Выбрать главу

Таким образом, эволюция Булгакова «от марксизма к идеализму» уже совершилась, хотя он еще и признавал, что, «кто однажды прошел школу марксизма, тот не может да и не должен никогда забывать его уроков» [37].

Схема развития «легальных марксистов» синтезируется в формуле перехода от «марксизма к идеализму» через кантианство и ревизионизм, а в политическом плане – от социализма к либерализму для одних или от «научного» к «утопическому» или этическому социализму для других (в частности, для Туган-Барановского, согласно которому «утопический» социализм заслуживает «самого серьезного внимания», а «в некоторых отношениях» является «даже более научным, чем марксизм») [38]. Не только марксизм, но и само кантианство для некоторых легальных марксистов были лишь этапом на пути к новой религиозной концепции мира. Очень ясно этот путь прослеживался на примере Франка, который увидел Канта на границе двух эпох: он одновременно философски завершает рационализм и первым разрушает его, а его система представляет собой как бы вечное колебание между религиозным рационализмом и идеализмом. Как будто дуализм, присущий «научному социализму», привел его к распаду, и тонкая и хрупкая кантовская конструкция должна распасться, чтобы уступить место новым метафизическим взглядам. Поэтому «не только лозунг „Кант и Маркс“, но даже более разумный „Кант вместо Маркса“, не в состоянии удовлетворить духовные запросы нашего времени. Строгая проверка интеллектуального наследия прошлого обязательно покажет, что ни Кант, ни Маркс уже не могут быть нашими наставниками» [39].

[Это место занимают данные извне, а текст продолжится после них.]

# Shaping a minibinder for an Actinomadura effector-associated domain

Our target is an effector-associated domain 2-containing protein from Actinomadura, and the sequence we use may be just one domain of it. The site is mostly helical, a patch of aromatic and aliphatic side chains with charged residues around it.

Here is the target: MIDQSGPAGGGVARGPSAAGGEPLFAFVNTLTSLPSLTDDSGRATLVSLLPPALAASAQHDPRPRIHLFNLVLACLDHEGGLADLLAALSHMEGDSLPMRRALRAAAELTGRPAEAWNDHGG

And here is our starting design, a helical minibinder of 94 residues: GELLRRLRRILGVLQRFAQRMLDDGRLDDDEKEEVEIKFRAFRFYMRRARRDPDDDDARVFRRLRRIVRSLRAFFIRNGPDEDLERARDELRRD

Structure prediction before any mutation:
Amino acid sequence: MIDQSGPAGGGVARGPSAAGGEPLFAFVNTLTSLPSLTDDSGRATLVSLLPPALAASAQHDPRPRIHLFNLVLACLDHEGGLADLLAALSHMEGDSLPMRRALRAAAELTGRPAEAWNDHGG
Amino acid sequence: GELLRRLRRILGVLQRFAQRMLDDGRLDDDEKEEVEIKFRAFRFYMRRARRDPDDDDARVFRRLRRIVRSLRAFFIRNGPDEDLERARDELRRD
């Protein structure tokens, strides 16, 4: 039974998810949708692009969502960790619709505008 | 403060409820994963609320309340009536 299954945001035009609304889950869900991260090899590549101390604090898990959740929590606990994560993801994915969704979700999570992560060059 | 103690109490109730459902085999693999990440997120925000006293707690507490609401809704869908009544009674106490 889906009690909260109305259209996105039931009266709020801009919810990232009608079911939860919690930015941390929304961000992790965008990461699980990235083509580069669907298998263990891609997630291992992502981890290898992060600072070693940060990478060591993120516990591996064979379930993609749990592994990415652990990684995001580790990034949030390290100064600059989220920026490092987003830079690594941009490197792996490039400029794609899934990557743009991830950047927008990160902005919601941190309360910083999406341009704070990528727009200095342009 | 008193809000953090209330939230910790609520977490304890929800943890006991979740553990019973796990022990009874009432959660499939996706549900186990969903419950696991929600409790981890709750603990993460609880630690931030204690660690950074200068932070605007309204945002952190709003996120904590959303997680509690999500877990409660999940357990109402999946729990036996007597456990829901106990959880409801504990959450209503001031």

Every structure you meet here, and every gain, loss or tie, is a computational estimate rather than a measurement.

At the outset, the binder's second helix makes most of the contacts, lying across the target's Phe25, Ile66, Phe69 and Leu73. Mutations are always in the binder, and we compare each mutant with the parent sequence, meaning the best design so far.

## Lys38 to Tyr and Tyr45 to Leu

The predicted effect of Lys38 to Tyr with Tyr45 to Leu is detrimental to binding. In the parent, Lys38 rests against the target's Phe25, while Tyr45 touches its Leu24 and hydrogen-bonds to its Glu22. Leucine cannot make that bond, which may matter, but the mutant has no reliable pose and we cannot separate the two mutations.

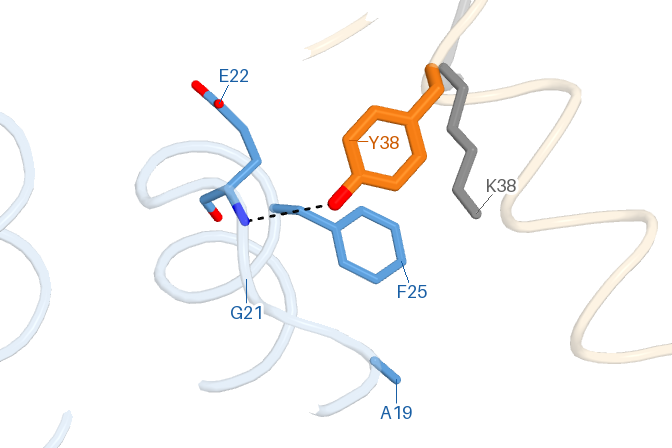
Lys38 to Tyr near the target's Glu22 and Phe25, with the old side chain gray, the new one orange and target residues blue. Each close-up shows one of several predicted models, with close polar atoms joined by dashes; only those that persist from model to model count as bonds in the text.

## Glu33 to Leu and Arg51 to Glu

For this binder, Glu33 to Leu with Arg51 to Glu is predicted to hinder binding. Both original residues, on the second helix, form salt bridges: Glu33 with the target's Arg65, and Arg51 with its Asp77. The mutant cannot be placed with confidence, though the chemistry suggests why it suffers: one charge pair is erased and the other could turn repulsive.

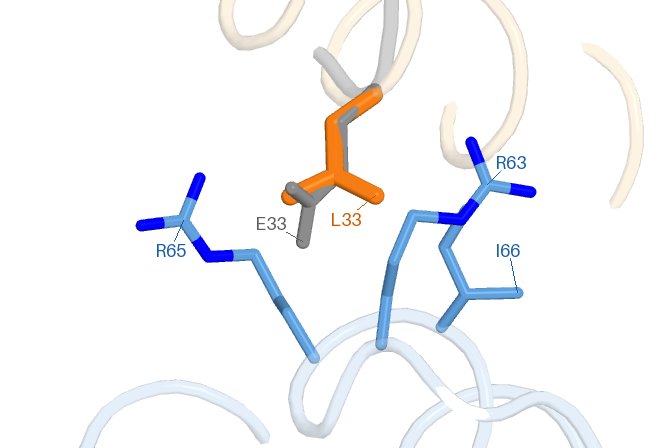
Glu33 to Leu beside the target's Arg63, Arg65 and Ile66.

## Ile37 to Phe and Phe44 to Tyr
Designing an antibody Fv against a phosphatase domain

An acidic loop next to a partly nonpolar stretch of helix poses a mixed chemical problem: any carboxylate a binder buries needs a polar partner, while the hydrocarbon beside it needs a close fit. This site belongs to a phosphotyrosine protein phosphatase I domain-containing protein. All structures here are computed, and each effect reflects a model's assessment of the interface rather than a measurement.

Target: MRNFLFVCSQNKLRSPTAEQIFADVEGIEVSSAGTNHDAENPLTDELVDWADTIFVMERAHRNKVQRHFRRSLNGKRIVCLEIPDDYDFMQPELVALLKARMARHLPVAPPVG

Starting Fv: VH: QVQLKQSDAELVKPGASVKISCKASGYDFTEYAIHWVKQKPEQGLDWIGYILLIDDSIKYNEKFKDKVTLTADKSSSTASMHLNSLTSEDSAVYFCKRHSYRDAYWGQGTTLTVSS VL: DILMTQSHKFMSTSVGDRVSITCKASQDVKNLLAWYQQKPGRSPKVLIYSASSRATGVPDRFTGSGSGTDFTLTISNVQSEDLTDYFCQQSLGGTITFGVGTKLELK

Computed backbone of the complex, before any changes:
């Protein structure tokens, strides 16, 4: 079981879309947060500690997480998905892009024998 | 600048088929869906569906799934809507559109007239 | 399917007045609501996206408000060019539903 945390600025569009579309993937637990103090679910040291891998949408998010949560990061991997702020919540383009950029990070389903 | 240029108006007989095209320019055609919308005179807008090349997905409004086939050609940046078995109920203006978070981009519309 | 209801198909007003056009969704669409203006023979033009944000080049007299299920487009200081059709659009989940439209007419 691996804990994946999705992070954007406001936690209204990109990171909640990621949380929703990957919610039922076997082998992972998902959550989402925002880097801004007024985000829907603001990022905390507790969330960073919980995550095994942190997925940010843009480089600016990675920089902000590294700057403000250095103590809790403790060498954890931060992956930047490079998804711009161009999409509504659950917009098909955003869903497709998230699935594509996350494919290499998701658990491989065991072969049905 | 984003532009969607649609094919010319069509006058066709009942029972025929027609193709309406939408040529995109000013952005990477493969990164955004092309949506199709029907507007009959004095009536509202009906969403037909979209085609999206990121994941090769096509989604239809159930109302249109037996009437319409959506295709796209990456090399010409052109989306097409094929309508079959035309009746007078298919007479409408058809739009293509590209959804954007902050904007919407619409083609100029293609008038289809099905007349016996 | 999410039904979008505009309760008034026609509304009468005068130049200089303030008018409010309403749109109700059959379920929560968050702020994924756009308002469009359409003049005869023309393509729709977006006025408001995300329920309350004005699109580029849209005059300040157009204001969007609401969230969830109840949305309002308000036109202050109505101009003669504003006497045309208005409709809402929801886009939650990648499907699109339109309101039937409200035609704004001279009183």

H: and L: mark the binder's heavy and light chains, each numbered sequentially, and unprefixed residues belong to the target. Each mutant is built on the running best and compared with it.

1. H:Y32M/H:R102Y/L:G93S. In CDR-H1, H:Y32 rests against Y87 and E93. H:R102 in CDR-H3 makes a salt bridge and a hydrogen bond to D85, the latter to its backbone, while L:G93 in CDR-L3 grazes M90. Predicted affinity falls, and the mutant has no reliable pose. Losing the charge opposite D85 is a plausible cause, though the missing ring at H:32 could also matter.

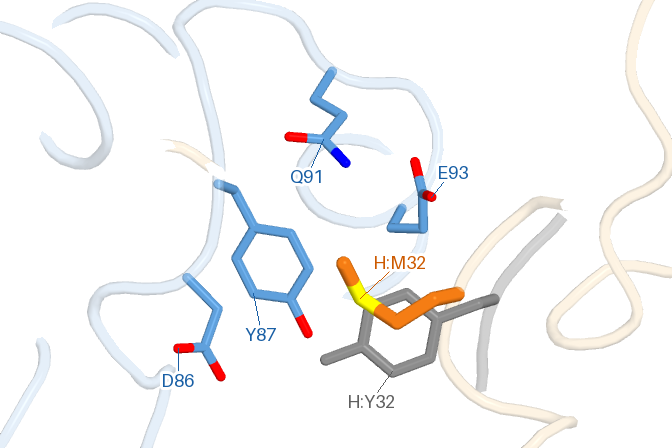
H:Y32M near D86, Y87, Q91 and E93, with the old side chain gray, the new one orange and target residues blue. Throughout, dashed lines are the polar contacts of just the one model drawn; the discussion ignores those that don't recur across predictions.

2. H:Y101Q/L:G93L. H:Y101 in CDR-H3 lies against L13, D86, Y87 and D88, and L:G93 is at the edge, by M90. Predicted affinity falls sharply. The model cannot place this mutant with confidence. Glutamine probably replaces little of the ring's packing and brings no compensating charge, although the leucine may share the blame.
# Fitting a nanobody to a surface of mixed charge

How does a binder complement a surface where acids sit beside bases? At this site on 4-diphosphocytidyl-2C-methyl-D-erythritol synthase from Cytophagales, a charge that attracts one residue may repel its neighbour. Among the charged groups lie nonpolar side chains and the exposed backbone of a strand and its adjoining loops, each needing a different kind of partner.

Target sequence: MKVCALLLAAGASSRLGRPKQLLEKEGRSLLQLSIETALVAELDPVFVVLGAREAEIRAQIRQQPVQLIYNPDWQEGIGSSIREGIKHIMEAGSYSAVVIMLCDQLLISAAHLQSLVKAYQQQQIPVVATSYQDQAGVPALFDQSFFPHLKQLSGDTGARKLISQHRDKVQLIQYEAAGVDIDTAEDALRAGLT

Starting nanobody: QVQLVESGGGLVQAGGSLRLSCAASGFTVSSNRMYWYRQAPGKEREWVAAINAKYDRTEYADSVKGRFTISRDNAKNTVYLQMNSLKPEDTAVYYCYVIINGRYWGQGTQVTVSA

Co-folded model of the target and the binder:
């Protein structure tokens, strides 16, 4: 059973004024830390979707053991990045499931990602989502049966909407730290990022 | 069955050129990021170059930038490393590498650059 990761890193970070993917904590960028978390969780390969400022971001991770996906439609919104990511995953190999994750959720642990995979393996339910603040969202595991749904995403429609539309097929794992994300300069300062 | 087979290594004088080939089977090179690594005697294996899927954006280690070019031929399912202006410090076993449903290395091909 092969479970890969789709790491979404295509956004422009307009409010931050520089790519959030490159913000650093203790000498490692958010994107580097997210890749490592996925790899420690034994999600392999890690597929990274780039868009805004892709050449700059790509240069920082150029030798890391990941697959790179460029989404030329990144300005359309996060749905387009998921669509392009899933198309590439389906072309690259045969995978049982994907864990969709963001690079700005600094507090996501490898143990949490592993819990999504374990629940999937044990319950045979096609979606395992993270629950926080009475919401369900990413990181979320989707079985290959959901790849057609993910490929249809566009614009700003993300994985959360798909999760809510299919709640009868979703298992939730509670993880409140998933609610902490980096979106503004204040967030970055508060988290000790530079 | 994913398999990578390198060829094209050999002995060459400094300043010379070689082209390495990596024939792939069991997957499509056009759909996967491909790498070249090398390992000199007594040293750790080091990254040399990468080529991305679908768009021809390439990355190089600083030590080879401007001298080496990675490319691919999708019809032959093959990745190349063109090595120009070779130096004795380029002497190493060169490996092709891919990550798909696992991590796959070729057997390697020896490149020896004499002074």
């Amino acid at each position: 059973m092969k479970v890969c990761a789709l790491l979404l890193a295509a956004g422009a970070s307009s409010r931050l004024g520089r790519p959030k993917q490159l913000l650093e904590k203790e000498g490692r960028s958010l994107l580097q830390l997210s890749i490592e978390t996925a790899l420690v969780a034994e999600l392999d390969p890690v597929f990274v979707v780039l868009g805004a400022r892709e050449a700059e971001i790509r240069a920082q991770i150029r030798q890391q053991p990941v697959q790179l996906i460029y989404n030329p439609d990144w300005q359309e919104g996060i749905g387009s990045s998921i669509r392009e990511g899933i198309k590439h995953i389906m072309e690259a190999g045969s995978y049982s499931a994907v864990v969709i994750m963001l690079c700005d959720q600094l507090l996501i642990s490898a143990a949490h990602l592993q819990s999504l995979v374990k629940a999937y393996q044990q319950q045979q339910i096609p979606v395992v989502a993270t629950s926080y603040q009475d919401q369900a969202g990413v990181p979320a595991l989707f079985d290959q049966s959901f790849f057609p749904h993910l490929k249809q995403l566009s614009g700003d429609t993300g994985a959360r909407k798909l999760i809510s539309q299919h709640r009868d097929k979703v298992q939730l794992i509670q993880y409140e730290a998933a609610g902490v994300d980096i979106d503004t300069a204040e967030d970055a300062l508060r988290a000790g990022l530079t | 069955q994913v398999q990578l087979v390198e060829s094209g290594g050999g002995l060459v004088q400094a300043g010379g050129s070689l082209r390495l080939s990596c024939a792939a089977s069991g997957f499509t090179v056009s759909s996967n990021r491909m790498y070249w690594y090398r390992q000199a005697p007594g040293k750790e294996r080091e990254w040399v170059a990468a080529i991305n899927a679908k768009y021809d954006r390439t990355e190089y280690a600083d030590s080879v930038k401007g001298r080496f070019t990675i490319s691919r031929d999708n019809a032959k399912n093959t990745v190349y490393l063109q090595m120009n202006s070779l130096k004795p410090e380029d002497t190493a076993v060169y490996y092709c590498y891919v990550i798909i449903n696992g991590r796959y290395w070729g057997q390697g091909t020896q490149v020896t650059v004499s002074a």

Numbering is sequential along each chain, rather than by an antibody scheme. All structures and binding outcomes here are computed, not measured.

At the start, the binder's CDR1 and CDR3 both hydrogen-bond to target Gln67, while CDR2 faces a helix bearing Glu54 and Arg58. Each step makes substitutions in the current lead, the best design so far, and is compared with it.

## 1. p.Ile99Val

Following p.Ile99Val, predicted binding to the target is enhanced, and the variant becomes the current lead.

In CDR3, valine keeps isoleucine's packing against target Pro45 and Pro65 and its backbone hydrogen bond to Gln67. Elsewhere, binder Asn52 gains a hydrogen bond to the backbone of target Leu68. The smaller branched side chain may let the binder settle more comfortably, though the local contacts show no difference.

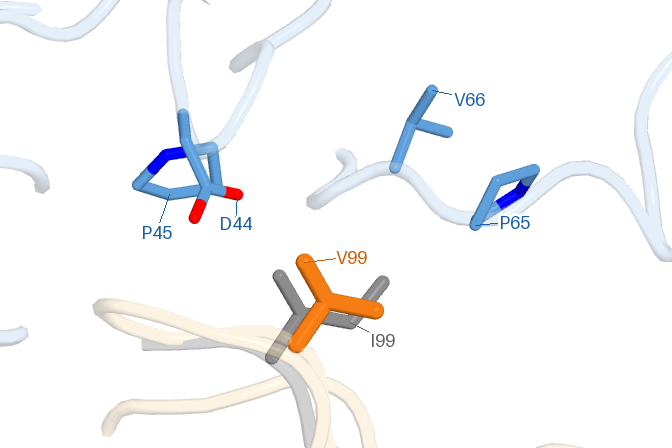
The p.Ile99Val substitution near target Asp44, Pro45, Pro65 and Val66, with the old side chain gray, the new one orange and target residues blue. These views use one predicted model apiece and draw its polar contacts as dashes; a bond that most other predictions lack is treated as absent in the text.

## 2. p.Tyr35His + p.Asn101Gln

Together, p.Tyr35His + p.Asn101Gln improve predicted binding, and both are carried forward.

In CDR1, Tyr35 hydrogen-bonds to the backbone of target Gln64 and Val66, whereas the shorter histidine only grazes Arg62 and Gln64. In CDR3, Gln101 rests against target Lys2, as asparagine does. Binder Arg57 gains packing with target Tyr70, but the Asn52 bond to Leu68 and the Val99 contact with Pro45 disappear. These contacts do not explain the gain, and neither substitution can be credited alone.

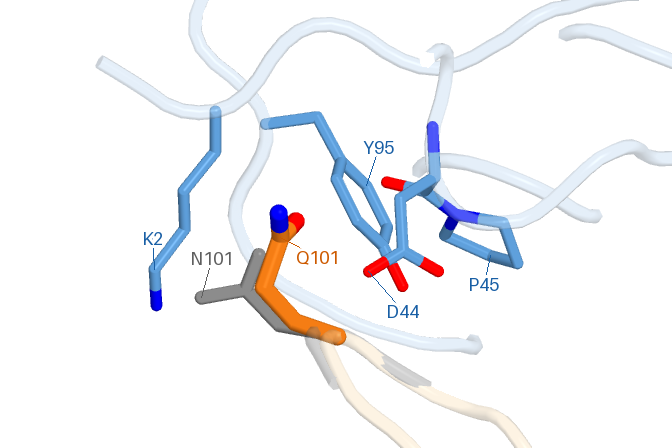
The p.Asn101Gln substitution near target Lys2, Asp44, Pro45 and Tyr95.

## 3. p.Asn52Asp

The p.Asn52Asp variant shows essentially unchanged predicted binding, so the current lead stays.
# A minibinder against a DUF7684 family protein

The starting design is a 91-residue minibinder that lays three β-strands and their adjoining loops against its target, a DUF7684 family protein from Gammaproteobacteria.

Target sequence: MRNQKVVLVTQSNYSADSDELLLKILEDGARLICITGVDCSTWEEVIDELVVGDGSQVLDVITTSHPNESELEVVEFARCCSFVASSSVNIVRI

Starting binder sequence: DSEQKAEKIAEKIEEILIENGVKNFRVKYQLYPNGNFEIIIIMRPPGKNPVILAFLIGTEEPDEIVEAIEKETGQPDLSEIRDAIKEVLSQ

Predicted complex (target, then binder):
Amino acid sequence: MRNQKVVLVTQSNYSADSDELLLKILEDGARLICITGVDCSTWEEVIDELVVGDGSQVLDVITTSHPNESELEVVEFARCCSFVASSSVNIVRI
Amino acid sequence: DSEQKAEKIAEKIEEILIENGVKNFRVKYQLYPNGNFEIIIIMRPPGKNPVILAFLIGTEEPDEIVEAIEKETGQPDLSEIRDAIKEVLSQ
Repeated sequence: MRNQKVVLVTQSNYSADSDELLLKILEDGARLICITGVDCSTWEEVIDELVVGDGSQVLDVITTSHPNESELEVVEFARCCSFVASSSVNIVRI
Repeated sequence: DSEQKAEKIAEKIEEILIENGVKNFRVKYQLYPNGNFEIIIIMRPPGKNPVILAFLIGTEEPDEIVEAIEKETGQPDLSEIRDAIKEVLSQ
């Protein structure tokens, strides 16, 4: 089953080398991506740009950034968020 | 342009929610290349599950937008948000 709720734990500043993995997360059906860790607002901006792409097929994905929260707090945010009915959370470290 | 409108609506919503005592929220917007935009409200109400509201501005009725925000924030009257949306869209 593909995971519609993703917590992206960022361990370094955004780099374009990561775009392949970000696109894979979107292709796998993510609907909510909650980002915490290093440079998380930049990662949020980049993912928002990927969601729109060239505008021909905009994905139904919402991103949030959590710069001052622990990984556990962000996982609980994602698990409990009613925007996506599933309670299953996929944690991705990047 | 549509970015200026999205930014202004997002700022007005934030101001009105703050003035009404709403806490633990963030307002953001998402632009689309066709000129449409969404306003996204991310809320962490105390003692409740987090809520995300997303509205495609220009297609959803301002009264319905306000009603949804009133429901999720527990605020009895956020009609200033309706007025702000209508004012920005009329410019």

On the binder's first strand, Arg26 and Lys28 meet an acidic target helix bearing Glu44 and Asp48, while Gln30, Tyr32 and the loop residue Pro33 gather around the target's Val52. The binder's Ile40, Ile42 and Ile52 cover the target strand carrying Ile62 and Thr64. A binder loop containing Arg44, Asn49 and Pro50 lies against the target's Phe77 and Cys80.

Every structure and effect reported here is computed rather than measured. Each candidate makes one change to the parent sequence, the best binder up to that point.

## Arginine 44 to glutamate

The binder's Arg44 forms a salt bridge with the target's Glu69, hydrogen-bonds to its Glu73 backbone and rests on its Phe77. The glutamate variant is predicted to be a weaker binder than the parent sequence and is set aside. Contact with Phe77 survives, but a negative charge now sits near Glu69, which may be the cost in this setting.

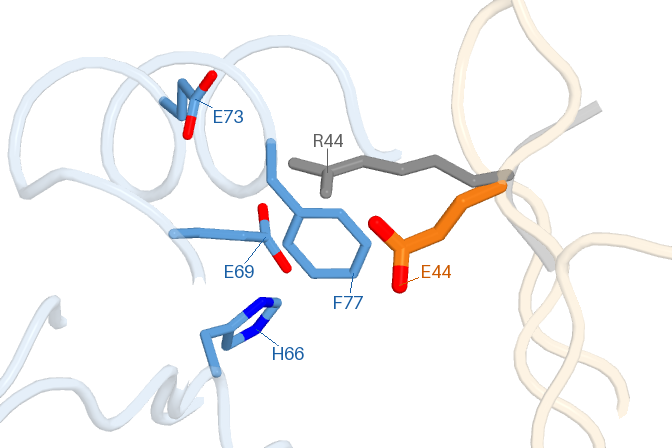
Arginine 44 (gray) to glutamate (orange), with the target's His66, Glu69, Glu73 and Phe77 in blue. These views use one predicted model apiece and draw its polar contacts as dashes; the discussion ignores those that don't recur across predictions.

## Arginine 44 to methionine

Для тех, кто так далеко не отходил от марксизма и так решительно не рвал с социализмом, это был круг проблем, в которых вращался легальный марксизм. Он лишь в какой-то части являлся эквивалентом западноевропейского ревизионизма: мало признать за русским «легальным марксизмом» одно лишь хронологическое первенство, завоеванное его представителями в том, что касается ревизионизма, и мало признать одну лишь радикальность его ревизии марксизма, которая значительно превзошла ревизию Бернштейна и дошла до принципиального антимарксизма. Разной была историческая обстановка, в которой действовали обе разновидности ревизионизма: в Германии, где существовала самая сильная социал-демократическая партия, проблема состояла в том, чтобы приспособить доктрину Маркса к парламентской борьбе, не исключавшей классовой борьбы, но делавшей неактуальным революционное завоевание власти. И все дискуссии вокруг Бернштейна, не говоря уже о теоретических вопросах, касались трудностей совместимости реформистской практики с революционной доктриной. В России, наоборот, марксизм возник вначале как теория построения социал-демократической партии, а ревизионизм – «легальный марксизм» – развивался одновременно с образованием этой партии и с борьбой против царского самодержавия. Кроме того, в России стояла важная проблема преодоления народничества, которое в свою очередь в прошлом не прошло мимо марксизма, хотя и извлекло из него свои особые уроки.

В этих условиях борьба между ревизионистами и революционерами должна была приобрести более непримиримые формы, нежели в Германии, тем более что вскоре ревизионисты отошли от марксизма, а в большинстве и от социализма, в то время как у революционеров произошло решительное разделение (на меньшевиков и большевиков), о котором западная демократия в то время не знала. Это все более увеличивало разрыв и неприязнь между бывшими «легальными марксистами», уже перешедшими в большинстве случаев на позиции либерализма, организованного в умеренную буржуазную политическую партию (демократическо-конституционную) западноевропейского типа, и революционными марксистами, в особенности большевиками, все еще проникнутыми духом народнической конспиративности и в то же время представлявшими собой совершенно новое как теоретическое, так и организационное явление. Целый ряд поставленных «легальными марксистами» теоретических и политических проблем, которые они впоследствии думали разрешить лишь с помощью радикальной критики марксизма, тогда в начале века выпал из поля зрения русского (а также и современного ему западного) марксизма или же был решен неудачно, в то время как со своей стороны неолибералы – бывшие марксисты – оказались неспособными внедрить свои решения в конкретную политическую и социальную действительность России. История «легального марксизма», кроме ценности своих исследований в специфических областях политической экономии и истории экономики, и сегодня представляет огромный интерес не только благодаря лучшим трудам его представителей, но и благодаря практическому – первому и единственному – применению марксизма как орудия либерально-политической европеизации такой экономически быстро развивающейся страны, как Россия. В дальнейшем марксизм станет лишь политическим, уже не либеральным, орудием ускоренного экономического развития, отличающегося от ранее известного в Европе.